> What to produce: Copy the data verbatim and leave out every picture.

################

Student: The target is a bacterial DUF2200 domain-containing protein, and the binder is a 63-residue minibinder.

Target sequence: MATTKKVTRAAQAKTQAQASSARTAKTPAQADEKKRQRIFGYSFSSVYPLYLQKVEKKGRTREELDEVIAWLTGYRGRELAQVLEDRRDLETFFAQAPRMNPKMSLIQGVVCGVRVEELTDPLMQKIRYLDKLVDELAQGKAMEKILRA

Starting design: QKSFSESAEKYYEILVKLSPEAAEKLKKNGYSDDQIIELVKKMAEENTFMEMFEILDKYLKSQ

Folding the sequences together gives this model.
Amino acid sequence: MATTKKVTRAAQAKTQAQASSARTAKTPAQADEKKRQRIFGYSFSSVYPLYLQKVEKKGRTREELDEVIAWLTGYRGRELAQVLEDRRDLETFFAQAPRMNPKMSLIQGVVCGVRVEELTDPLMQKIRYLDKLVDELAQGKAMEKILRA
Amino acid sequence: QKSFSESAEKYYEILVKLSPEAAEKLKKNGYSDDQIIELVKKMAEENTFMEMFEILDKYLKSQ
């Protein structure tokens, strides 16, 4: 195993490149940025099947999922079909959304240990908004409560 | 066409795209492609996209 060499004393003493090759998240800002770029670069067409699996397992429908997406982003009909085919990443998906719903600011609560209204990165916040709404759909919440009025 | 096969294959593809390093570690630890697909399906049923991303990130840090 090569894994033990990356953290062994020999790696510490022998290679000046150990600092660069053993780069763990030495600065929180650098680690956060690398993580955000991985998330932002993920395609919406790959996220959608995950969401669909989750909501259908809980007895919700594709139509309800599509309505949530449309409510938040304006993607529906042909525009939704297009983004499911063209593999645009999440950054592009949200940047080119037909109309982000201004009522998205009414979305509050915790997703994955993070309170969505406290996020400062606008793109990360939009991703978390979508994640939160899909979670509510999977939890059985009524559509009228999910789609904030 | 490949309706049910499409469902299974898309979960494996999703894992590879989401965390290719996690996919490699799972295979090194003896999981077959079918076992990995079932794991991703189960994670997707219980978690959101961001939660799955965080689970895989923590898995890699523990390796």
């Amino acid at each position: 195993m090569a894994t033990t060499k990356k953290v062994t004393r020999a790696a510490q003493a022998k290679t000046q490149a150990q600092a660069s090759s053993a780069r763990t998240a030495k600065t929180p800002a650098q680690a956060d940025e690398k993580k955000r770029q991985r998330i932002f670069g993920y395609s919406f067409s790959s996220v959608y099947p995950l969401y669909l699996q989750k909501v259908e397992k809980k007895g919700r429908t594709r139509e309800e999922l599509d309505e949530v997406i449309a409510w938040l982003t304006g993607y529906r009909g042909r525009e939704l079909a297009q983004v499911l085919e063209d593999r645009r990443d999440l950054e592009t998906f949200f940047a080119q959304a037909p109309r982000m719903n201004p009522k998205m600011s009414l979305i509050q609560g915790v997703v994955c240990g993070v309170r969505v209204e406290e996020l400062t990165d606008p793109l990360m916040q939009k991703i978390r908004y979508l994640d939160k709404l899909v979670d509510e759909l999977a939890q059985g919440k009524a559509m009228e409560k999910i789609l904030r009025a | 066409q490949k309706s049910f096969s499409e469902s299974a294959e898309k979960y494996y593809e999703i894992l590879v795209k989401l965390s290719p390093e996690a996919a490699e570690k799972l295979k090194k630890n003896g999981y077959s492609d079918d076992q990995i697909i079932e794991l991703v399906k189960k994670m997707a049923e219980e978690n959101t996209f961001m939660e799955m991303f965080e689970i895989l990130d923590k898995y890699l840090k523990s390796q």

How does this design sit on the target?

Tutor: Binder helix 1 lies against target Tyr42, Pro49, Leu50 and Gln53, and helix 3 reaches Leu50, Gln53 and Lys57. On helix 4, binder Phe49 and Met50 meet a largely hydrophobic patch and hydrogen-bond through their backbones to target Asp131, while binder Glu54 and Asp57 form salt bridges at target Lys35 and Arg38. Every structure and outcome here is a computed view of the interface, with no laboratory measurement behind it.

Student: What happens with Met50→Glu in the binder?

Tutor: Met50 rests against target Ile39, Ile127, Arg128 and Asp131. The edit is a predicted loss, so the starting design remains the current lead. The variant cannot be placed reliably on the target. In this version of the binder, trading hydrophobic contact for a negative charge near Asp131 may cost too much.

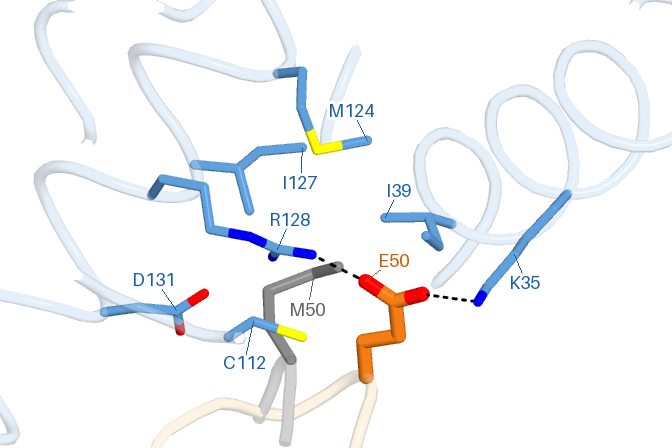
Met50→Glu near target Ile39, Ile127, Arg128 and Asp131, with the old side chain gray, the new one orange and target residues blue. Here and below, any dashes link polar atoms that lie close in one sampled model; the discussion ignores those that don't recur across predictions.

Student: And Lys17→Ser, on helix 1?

################

> Written answer:
Student: The target is a bacterial DUF2200 domain-containing protein, and the binder is a 63-residue minibinder.

Target sequence: MATTKKVTRAAQAKTQAQASSARTAKTPAQADEKKRQRIFGYSFSSVYPLYLQKVEKKGRTREELDEVIAWLTGYRGRELAQVLEDRRDLETFFAQAPRMNPKMSLIQGVVCGVRVEELTDPLMQKIRYLDKLVDELAQGKAMEKILRA

Starting design: QKSFSESAEKYYEILVKLSPEAAEKLKKNGYSDDQIIELVKKMAEENTFMEMFEILDKYLKSQ

Folding the sequences together gives this model.
Amino acid sequence: MATTKKVTRAAQAKTQAQASSARTAKTPAQADEKKRQRIFGYSFSSVYPLYLQKVEKKGRTREELDEVIAWLTGYRGRELAQVLEDRRDLETFFAQAPRMNPKMSLIQGVVCGVRVEELTDPLMQKIRYLDKLVDELAQGKAMEKILRA
Amino acid sequence: QKSFSESAEKYYEILVKLSPEAAEKLKKNGYSDDQIIELVKKMAEENTFMEMFEILDKYLKSQ
């Protein structure tokens, strides 16, 4: 195993490149940025099947999922079909959304240990908004409560 | 066409795209492609996209 060499004393003493090759998240800002770029670069067409699996397992429908997406982003009909085919990443998906719903600011609560209204990165916040709404759909919440009025 | 096969294959593809390093570690630890697909399906049923991303990130840090 090569894994033990990356953290062994020999790696510490022998290679000046150990600092660069053993780069763990030495600065929180650098680690956060690398993580955000991985998330932002993920395609919406790959996220959608995950969401669909989750909501259908809980007895919700594709139509309800599509309505949530449309409510938040304006993607529906042909525009939704297009983004499911063209593999645009999440950054592009949200940047080119037909109309982000201004009522998205009414979305509050915790997703994955993070309170969505406290996020400062606008793109990360939009991703978390979508994640939160899909979670509510999977939890059985009524559509009228999910789609904030 | 490949309706049910499409469902299974898309979960494996999703894992590879989401965390290719996690996919490699799972295979090194003896999981077959079918076992990995079932794991991703189960994670997707219980978690959101961001939660799955965080689970895989923590898995890699523990390796």
């Amino acid at each position: 195993m090569a894994t033990t060499k990356k953290v062994t004393r020999a790696a510490q003493a022998k290679t000046q490149a150990q600092a660069s090759s053993a780069r763990t998240a030495k600065t929180p800002a650098q680690a956060d940025e690398k993580k955000r770029q991985r998330i932002f670069g993920y395609s919406f067409s790959s996220v959608y099947p995950l969401y669909l699996q989750k909501v259908e397992k809980k007895g919700r429908t594709r139509e309800e999922l599509d309505e949530v997406i449309a409510w938040l982003t304006g993607y529906r009909g042909r525009e939704l079909a297009q983004v499911l085919e063209d593999r645009r990443d999440l950054e592009t998906f949200f940047a080119q959304a037909p109309r982000m719903n201004p009522k998205m600011s009414l979305i509050q609560g915790v997703v994955c240990g993070v309170r969505v209204e406290e996020l400062t990165d606008p793109l990360m916040q939009k991703i978390r908004y979508l994640d939160k709404l899909v979670d509510e759909l999977a939890q059985g919440k009524a559509m009228e409560k999910i789609l904030r009025a | 066409q490949k309706s049910f096969s499409e469902s299974a294959e898309k979960y494996y593809e999703i894992l590879v795209k989401l965390s290719p390093e996690a996919a490699e570690k799972l295979k090194k630890n003896g999981y077959s492609d079918d076992q990995i697909i079932e794991l991703v399906k189960k994670m997707a049923e219980e978690n959101t996209f961001m939660e799955m991303f965080e689970i895989l990130d923590k898995y890699l840090k523990s390796q």

How does this design sit on the target?

Tutor: Binder helix 1 lies against target Tyr42, Pro49, Leu50 and Gln53, and helix 3 reaches Leu50, Gln53 and Lys57. On helix 4, binder Phe49 and Met50 meet a largely hydrophobic patch and hydrogen-bond through their backbones to target Asp131, while binder Glu54 and Asp57 form salt bridges at target Lys35 and Arg38. Every structure and outcome here is a computed view of the interface, with no laboratory measurement behind it.

Student: What happens with Met50→Glu in the binder?

Tutor: Met50 rests against target Ile39, Ile127, Arg128 and Asp131. The edit is a predicted loss, so the starting design remains the current lead. The variant cannot be placed reliably on the target. In this version of the binder, trading hydrophobic contact for a negative charge near Asp131 may cost too much.

Met50→Glu near target Ile39, Ile127, Arg128 and Asp131, with the old side chain gray, the new one orange and target residues blue. Here and below, any dashes link polar atoms that lie close in one sampled model; the discussion ignores those that don't recur across predictions.

Student: And Lys17→Ser, on helix 1?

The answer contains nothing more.